··· The data ···

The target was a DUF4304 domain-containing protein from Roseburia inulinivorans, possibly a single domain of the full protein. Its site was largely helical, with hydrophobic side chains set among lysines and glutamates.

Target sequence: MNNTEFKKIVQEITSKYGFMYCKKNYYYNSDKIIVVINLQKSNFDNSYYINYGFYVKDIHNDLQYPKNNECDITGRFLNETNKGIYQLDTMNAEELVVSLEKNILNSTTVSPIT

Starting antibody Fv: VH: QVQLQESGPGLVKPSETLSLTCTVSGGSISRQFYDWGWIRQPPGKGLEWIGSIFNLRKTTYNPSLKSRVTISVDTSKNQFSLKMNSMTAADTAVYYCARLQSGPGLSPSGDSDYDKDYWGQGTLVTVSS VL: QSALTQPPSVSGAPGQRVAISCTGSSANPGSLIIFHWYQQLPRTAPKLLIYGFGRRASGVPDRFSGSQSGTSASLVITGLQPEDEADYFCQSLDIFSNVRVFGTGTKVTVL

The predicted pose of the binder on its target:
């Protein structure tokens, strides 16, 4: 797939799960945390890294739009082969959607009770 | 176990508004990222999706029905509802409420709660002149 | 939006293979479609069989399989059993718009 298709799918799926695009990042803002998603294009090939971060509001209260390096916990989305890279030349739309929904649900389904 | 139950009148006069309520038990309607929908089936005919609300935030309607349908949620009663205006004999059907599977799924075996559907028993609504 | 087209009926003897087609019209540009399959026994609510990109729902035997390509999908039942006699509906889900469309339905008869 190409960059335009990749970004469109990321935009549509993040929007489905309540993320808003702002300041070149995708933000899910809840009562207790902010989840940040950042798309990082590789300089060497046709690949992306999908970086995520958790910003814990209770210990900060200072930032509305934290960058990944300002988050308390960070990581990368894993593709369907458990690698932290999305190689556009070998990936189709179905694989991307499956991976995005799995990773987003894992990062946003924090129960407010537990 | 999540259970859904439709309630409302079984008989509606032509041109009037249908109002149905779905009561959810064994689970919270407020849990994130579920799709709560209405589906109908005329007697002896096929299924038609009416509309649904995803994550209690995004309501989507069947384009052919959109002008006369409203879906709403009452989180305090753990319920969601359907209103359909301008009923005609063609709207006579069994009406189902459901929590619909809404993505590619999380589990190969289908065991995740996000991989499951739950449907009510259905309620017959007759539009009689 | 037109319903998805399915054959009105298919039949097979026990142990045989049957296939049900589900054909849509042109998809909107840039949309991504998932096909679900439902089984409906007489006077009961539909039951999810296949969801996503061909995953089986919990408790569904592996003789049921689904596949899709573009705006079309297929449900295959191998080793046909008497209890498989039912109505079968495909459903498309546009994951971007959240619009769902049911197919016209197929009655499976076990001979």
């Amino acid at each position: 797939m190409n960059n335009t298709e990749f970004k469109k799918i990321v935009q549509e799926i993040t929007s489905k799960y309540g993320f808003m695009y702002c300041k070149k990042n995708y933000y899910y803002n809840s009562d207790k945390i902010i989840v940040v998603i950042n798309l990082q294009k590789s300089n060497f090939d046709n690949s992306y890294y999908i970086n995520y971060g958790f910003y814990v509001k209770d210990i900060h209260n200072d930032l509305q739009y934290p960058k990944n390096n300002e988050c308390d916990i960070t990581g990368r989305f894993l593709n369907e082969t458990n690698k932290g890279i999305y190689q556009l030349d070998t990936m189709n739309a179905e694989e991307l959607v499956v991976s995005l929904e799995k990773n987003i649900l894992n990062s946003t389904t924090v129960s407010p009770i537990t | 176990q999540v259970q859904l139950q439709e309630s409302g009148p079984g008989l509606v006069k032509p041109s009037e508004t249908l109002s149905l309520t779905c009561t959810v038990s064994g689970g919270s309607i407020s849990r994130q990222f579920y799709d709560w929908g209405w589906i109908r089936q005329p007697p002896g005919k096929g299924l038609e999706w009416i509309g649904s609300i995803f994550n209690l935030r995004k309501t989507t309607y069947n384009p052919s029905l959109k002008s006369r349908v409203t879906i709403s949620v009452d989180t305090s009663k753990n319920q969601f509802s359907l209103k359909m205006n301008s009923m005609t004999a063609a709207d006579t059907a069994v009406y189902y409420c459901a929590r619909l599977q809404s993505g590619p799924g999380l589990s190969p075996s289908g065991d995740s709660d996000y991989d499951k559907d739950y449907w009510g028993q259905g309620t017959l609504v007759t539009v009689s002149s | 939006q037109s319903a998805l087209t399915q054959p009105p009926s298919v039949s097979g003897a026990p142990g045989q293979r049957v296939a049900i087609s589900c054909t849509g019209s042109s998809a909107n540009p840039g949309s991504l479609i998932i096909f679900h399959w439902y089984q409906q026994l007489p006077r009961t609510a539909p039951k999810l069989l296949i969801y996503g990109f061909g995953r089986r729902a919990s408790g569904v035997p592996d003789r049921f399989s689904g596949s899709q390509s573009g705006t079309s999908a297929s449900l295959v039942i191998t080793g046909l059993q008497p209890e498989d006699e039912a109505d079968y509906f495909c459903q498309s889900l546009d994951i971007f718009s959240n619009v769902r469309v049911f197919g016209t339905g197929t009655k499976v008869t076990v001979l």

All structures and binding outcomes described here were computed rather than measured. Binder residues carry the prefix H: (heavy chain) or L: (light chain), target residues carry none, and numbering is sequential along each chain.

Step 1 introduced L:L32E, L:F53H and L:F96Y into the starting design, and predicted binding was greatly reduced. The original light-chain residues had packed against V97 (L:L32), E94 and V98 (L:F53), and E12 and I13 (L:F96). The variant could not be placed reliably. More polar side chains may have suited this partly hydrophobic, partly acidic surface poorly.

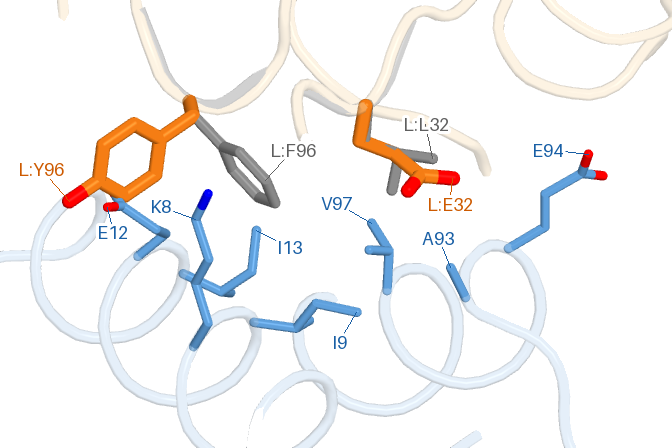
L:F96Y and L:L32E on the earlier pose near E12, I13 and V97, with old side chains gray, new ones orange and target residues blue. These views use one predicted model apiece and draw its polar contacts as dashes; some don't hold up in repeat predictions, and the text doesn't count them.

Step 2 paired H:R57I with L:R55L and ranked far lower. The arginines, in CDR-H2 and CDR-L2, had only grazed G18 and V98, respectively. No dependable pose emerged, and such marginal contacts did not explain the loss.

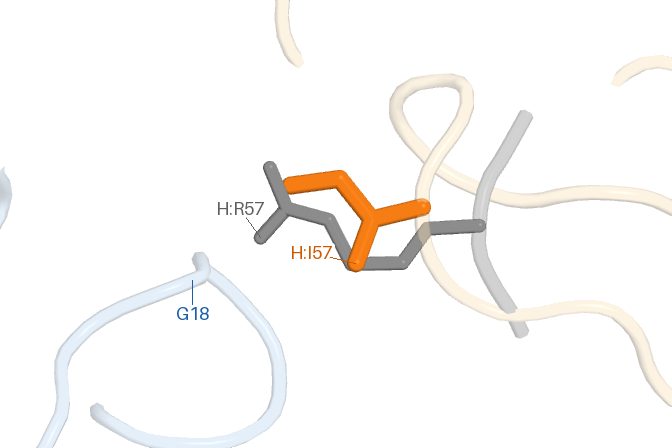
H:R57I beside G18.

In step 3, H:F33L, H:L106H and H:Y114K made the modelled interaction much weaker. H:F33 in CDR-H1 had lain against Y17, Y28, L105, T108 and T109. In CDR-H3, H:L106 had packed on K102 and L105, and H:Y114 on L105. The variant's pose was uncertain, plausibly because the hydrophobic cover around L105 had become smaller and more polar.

···

* Problem to solve *
Find every line in the records that uses the string "binding", then copy it.

* Problem solution *
All structures and binding outcomes described here were computed rather than measured. Binder residues carry the prefix H: (heavy chain) or L: (light chain), target residues carry none, and numbering is sequential along each chain.
Step 1 introduced L:L32E, L:F53H and L:F96Y into the starting design, and predicted binding was greatly reduced. The original light-chain residues had packed against V97 (L:L32), E94 and V98 (L:F53), and E12 and I13 (L:F96). The variant could not be placed reliably. More polar side chains may have suited this partly hydrophobic, partly acidic surface poorly.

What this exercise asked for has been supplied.